La Sastre de Enbizaka, páginas 30-32

Enbizaka tardó prácticamente cuatro años en recuperarse del Gran Incendio.

Y el camino hacia esa recuperación no fue del todo fácil.

Necesitaron una gran cantidad de dinero para que los edificios que se habían quemado volvieran a ser habitables.

El dominio de Izami no era tan rico en comparación con otros, y no tenía el exceso de recursos para enviar esa cantidad de dinero de forma tan sencilla.

-Sin embargo, fue allí donde apareció una salvadora.

Esa persona fue Perrié Cutie Marlon, jefa ejecutiva de la región de Akuna de la rama Maistia de la Fundación Freezis.

Sí, es un título de dirección muy largo. Supongo que tú también lo crees.

Bueno, lo más importante es que era la gran mujer a la que se le había confiado el comercio en la zona de Jakoku para ese negocio extranjero llamado Fundación Freezis.
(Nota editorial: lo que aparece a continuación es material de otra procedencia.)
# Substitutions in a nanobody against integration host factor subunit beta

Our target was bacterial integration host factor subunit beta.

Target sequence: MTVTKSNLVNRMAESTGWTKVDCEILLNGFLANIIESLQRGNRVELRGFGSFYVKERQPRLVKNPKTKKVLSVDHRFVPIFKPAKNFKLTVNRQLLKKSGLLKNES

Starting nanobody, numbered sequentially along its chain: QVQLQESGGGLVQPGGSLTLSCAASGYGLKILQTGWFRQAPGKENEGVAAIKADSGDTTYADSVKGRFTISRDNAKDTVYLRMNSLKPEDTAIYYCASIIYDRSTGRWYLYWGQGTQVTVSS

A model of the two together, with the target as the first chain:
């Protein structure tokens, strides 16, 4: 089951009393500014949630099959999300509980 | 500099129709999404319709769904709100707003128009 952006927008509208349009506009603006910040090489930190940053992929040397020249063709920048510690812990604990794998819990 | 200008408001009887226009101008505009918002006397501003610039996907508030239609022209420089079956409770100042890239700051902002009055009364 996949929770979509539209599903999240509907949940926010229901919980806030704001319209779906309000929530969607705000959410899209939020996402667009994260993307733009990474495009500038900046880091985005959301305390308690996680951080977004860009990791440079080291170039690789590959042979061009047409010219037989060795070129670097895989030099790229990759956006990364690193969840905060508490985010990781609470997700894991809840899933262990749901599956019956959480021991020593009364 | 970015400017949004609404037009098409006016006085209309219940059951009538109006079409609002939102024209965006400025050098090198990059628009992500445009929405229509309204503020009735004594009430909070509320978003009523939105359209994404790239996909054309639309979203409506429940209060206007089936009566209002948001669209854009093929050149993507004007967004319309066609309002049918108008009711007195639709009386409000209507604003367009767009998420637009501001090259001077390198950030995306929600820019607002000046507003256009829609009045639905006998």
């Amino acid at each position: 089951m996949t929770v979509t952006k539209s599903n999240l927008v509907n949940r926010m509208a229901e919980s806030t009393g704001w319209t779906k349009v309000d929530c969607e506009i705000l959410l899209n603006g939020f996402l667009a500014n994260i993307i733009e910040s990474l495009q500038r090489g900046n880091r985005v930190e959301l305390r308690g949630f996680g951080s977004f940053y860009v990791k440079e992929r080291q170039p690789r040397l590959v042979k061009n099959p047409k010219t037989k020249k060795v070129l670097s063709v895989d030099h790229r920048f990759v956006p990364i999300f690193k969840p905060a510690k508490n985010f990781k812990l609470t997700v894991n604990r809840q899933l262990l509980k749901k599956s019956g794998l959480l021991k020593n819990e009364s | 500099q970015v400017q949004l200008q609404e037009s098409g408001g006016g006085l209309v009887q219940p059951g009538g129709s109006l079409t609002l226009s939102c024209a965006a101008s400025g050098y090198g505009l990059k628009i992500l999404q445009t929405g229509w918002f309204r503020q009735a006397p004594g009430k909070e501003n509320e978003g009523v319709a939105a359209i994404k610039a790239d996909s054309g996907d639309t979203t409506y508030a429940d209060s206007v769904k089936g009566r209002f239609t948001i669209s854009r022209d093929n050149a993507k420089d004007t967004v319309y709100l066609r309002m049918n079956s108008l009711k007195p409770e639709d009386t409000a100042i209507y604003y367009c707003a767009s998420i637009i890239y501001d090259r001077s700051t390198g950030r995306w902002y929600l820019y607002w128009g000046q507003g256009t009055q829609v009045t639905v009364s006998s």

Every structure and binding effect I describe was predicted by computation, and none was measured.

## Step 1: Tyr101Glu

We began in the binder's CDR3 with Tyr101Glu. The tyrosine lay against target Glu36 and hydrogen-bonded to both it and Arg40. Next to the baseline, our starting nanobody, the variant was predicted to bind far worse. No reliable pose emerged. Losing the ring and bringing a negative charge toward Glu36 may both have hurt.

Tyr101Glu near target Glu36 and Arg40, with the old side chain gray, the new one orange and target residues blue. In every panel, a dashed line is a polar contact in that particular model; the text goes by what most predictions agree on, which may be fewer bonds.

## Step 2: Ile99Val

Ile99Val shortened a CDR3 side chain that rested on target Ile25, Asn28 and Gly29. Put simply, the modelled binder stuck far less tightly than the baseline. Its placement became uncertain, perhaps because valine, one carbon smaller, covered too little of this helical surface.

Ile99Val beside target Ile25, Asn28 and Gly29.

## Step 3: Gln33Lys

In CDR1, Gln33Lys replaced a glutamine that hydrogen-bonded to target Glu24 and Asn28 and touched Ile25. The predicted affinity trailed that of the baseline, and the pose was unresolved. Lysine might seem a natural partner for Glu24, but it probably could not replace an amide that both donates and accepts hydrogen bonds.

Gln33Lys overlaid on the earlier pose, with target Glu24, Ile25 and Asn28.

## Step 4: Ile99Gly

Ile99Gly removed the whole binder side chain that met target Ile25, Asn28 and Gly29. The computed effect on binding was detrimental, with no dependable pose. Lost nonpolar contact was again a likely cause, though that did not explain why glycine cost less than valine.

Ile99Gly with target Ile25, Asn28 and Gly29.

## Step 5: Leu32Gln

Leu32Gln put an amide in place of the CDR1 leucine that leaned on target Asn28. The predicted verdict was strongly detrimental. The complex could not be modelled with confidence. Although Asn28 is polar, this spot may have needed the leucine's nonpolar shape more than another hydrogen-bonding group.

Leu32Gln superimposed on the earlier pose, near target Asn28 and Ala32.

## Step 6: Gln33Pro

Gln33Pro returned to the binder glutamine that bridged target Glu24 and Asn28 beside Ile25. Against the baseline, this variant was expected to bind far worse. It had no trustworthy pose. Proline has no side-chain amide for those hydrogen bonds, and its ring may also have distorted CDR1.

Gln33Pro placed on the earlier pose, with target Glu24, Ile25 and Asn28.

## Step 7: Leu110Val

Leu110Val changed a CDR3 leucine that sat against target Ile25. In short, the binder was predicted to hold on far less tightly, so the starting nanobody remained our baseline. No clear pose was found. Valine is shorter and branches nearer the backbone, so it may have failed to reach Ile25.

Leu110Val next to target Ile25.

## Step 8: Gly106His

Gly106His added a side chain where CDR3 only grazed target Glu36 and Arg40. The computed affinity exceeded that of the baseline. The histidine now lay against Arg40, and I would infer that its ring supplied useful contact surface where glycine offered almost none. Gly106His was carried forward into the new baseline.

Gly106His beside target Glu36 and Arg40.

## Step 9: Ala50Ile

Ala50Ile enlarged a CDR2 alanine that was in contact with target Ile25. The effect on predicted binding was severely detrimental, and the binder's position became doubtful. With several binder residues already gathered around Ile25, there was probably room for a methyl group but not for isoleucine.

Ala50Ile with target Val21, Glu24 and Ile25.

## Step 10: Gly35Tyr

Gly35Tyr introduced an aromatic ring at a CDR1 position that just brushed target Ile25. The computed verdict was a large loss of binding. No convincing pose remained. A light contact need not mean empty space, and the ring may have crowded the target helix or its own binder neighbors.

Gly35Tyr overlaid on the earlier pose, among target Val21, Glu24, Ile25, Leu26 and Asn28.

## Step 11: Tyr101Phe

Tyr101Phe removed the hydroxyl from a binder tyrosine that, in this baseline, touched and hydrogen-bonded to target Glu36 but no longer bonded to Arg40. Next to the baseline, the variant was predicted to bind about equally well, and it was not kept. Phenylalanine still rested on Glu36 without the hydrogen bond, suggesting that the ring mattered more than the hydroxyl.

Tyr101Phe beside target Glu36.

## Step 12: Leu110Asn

Probablemente lo sepas bien.

El punto de inicio del Gran Incendio estaba muy cerca de la casa de comercio donde ella vivía, por lo que la empresa de la Fundación Freezis había sufrido grandes bajas. Esa noche ella misma había estado en el cuartel general del shogunato en las tierras de Enkoku, por lo que había estado a salvo. Sin embargo, perdió muchos sirvientes y una cantidad considerable de fondos.

A pesar de ello, Perrier dio grandes cantidades de ayuda financiera para la revitalización de Enbizaka. No tengo claro por qué, pero-

¿Eh? ¿Intentaba comprar el favor del shogunato para que le concedieran sus peticiones?

Ah, entonces lo entiendo.

No, no puedo ver hasta Enkoku con lo lejos que está de Onigashima…

De todos modos, gracias a ella, aunque tardó algún tiempo, cuatro años después del incendio, Enbizaka estaba en camino de recuperar su antigua vitalidad.

Naturalmente, la gente que había muerto no podía volver.

-Tampoco podían volver los corazones que se habían roto.